Taktik, Psyche, Kaderqualität: Gründe für die VfL-Krise

Leidgeprüft sind die Fans des VfL Bochum seit 1848. Abstiegskämpfe gehören quasi zur Klub-DNA. Dass auch die aktuelle Spielzeit nichts für schwache Nerven werden würde, war im Vorfeld fast zu erwarten, wohl aber nicht in dieser Ausprägung. Nach 30 von 34 Spieltagen lässt sich die Saison gut in drei Abschnitte unterteilen. Nach großen Startschwierigkeiten und zehn Ligaspielen ohne Sieg folgte eine Stabilisierungs- und Erfolgsphase, die mit dem Hinspiel in Darmstadt begann und mit dem furiosen Heimsieg gegen die Bayern endete. Anschließend ging es wieder (steil) bergab.

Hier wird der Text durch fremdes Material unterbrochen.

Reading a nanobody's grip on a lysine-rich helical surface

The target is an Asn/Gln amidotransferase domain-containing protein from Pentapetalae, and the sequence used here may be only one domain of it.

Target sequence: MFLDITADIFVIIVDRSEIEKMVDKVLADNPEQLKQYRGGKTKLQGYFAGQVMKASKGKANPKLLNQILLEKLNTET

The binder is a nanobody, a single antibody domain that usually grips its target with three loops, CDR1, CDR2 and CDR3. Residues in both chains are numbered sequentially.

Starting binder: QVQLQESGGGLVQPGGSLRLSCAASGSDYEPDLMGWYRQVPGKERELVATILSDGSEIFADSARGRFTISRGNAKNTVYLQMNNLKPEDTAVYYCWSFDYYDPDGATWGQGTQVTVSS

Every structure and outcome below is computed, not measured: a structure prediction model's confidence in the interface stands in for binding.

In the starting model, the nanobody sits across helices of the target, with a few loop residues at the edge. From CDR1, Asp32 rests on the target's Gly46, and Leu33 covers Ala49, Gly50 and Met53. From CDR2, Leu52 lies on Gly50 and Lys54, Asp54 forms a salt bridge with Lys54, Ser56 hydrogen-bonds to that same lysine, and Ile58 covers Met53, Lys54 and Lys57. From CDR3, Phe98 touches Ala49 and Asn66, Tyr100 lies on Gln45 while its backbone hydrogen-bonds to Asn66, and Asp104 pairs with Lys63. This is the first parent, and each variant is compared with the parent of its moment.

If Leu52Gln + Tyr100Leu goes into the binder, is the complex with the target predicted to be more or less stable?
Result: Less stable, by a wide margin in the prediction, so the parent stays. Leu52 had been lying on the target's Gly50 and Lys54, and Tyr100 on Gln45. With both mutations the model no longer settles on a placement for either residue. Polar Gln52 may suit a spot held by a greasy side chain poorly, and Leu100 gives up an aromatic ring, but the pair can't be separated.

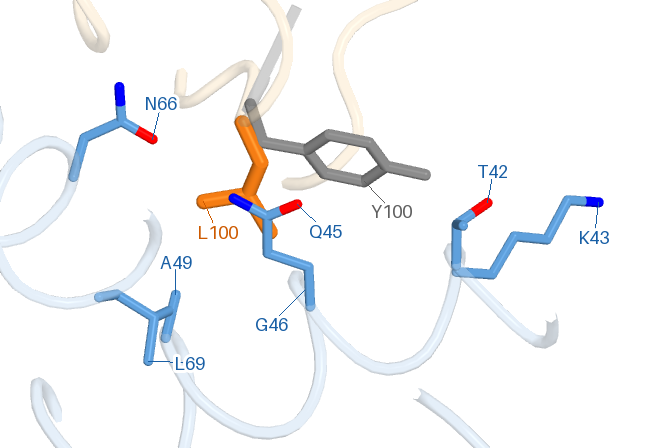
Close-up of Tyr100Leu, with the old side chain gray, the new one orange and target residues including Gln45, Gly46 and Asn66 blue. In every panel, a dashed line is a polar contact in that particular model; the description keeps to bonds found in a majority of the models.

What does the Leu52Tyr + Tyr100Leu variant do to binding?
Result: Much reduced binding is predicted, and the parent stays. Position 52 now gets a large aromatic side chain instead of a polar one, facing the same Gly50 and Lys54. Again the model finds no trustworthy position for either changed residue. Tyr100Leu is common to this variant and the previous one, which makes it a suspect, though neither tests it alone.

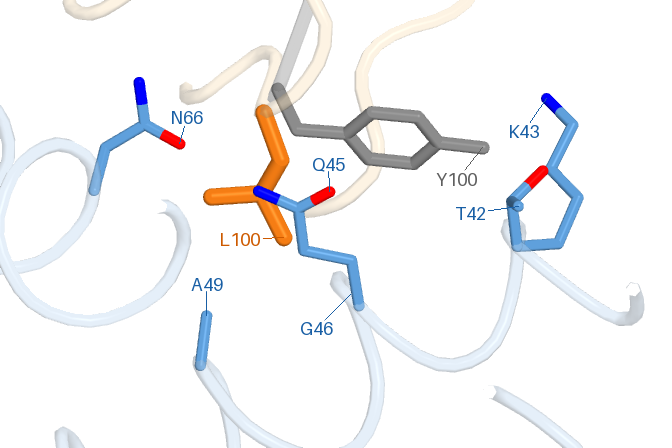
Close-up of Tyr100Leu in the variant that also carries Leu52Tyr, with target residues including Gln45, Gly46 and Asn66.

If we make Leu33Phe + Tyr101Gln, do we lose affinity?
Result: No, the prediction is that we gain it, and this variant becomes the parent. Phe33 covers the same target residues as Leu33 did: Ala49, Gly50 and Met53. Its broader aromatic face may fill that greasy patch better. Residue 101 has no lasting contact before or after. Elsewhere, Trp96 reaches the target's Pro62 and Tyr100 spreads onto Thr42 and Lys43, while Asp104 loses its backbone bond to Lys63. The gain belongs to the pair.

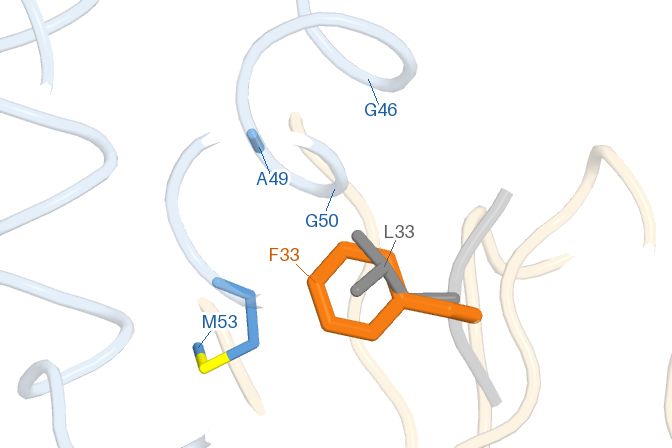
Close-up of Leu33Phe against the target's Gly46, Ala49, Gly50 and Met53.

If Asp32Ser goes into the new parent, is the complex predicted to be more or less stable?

Doch was sind die Gründe dafür? Warum steht der VfL Bochum aktuell auf dem Relegationsplatz und ist seit acht Partien sieglos? Klar ist: Die Probleme sind vielfältig. Die Talfahrt allein auf taktische Fehler, auf die Psyche oder auf fehlende Kaderqualität zu schieben, würde zu kurz greifen. Dass all diese Punkte im Zusammenspiel trotzdem eine entscheidende Rolle spielen, liegt auf der Hand. Eine Ursachenforschung.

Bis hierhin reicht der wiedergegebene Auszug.